In 2024, Southeast Asia’s fintech sector showcased resilience, defying global funding trends with only a marginal 1% year-on-year (YoY) decline.
This figure stands in stark contrast to North America and Europe where funding plummeted by more than 30%, a new report by UOB, Pwc Singapore and the Singapore Fintech Association (SFA) says.
The 2024 Fintech in ASEAN report, which examines the fintech landscape in the six largest markets of the Association of Southeast Asian Nations (ASEAN-6), highlights the region’s ability to weather economic headwinds while maintaining stability.
It notes that globally, fintech funding continued its downward trajectory in 2024, declining for the third consecutive year. In the first nine months of 2024 (9M 2024), global fintech funding reached US$39.6 billion, falling by 28% YoY as inflation and geopolitical concerns continued to persist.
ASEAN-6 countries experienced a YoY drop of less than 1% to US$1.4 billion during the same period, showcasing the region’s resilience. In comparison, funding in North America and Europe, the two largest economic zones for fintech, fell by 35% and 34%, respectively.
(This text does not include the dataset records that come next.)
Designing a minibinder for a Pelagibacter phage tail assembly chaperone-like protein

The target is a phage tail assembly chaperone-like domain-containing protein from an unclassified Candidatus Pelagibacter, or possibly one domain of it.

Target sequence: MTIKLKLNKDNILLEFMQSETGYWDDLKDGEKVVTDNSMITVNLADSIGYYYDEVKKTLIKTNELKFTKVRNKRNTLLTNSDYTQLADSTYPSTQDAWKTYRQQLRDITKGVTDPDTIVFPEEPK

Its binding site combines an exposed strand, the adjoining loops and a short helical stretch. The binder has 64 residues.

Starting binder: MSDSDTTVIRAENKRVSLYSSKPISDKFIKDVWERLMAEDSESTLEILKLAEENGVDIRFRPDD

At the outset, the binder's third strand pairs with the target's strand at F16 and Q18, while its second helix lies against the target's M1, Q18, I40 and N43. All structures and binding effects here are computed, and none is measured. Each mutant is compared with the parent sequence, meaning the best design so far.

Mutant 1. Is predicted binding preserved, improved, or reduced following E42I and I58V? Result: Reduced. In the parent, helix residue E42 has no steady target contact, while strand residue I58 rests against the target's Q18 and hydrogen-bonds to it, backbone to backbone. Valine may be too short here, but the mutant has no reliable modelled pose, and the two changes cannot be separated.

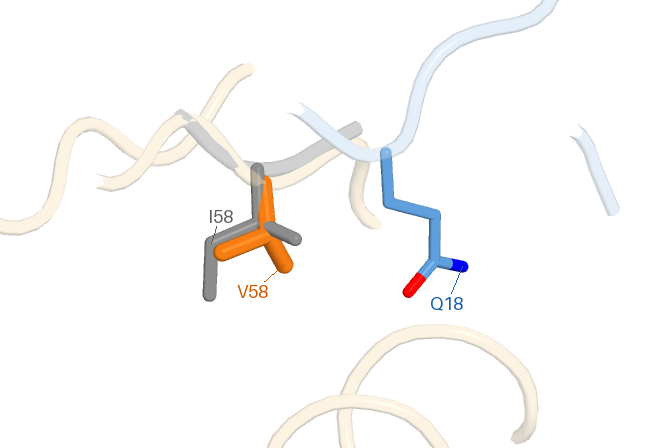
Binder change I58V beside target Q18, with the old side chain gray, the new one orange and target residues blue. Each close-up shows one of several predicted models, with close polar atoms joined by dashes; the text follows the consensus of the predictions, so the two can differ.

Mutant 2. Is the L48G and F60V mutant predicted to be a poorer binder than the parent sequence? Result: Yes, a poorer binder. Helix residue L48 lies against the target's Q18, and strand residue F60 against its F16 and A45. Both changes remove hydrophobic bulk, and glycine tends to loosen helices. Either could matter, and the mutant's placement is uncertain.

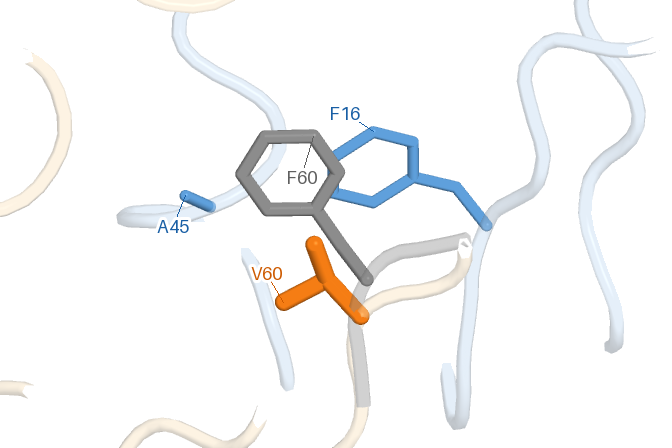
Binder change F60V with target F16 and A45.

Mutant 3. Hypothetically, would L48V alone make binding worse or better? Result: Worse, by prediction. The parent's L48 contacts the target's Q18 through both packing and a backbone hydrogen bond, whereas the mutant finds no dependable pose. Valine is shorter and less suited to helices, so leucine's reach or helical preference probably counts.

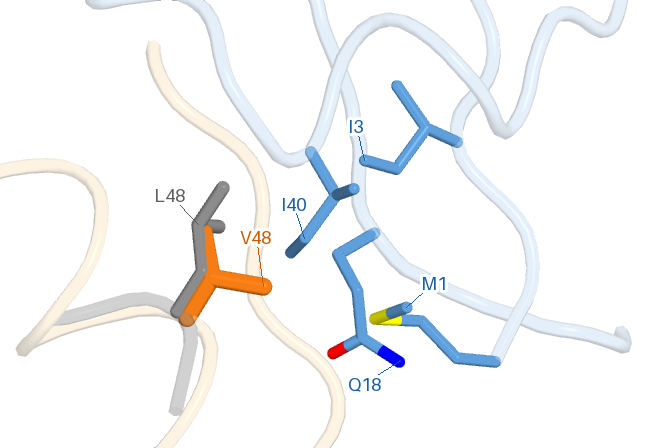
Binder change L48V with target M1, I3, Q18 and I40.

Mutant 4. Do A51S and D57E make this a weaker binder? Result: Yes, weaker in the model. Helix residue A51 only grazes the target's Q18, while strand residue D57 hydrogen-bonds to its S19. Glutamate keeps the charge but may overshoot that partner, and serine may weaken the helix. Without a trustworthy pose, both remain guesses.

ASEAN-6 fintech funding has grown significantly over the last decade, having surged by more than six times. Funding peaked in 2021, hitting US$6.4 billion.
Cumulatively, fintech funding in Southeast Asia attracted US$20 billion between 2015 and 9M 2024, excluding undisclosed deals.
Payment leads funding trends; Singapore maintains leadership
This growth was driven by the payments and alternative lending verticals, which make up more than half of ASEAN-6’s total funding during the last decade at US$6.5 billion and US$4.1 billion, respectively.
In 9M 2024, payments continued to lead funding deals, attracting 23% of total fintech funding in ASEAN-6. Blockchain in financial services followed closely, receiving 21% of the funding totals.
Alternative lending, meanwhile, faced a reversal of fortunes this year, with its funding share dropping from 41% in 2023 to 10% in 2024 amid rising interest rates.
In 9M 2024, Singapore continued to lead fintech funding, accounting for 53% of fintech funding amount and 62% of deal count in ASEAN-6. Thailand climbed to second position, accounting for 24% of funding thanks to Ascend Money’s US$195 million mega deal.
Indonesia, the perennial second place holder, dropped to third this year as the country saw a reduction in its share of the funding pie from 36% to 18% with no mega deals.
Early-stage startups shine
In 2024, investors put a focus on seed- and early-stage investments, with more than 60% of total fintech funding in ASEAN-6 directed to these stages. This trend was driven by large round of funding, including the two mega deals from GuildFi (US$140 million) and Longbridge (US$100 million).
Furthermore, half of the top ten funding rounds of 9M 2024 went to early-stage fintech startups, suggesting that investors are willing to bet on innovation at the foundational level. The backing also shows that ASEAN is still a breeding ground for new fintech ideas, which is a sign of long-term health.
The dynamism of the Southeast Asian fintech industry is also evidenced by the emergence of unicorns, reflecting the region’s rapid growth and maturing digital ecosystem. Currently, the region boasts 16 fintech unicorns, with Singapore leading the pack with six, followed by Indonesia with four.
Almost half of these companies are in the payments category (9), followed by alternative lending (3) and blockchain in finance (2) in second and third place.
GenAI, quantum computing, sustainability among key fintech trends
Looking at emerging trends, the report notes that ASEAN’s fintech industry is embracing cutting-edge technologies and sustainability, reflecting a maturation of the sector and signaling a new phase of development.
Generative AI (genAI), in particular, is poised to reshape the financial ecosystem significantly through enhanced customer experience, personalized financial advice and services, improved fraud detection and risk management, as well as automated financial planning, the report says.
Quantum computing, meanwhile, offers elevated processing power, transforming investment strategies, enhancing security through advanced cryptography algorithms, and improving risk analysis.
Finally, green finance is emerging as a key trend in ASEAN’s financial ecosystem, driven by both global and local demand. For example, Singapore has committed to issuing up to S$35 billion green bonds by 2030. Malaysia’s SRI Sukuk framework, meanwhile, is encouraging companies to fund environmentally sustainable projects.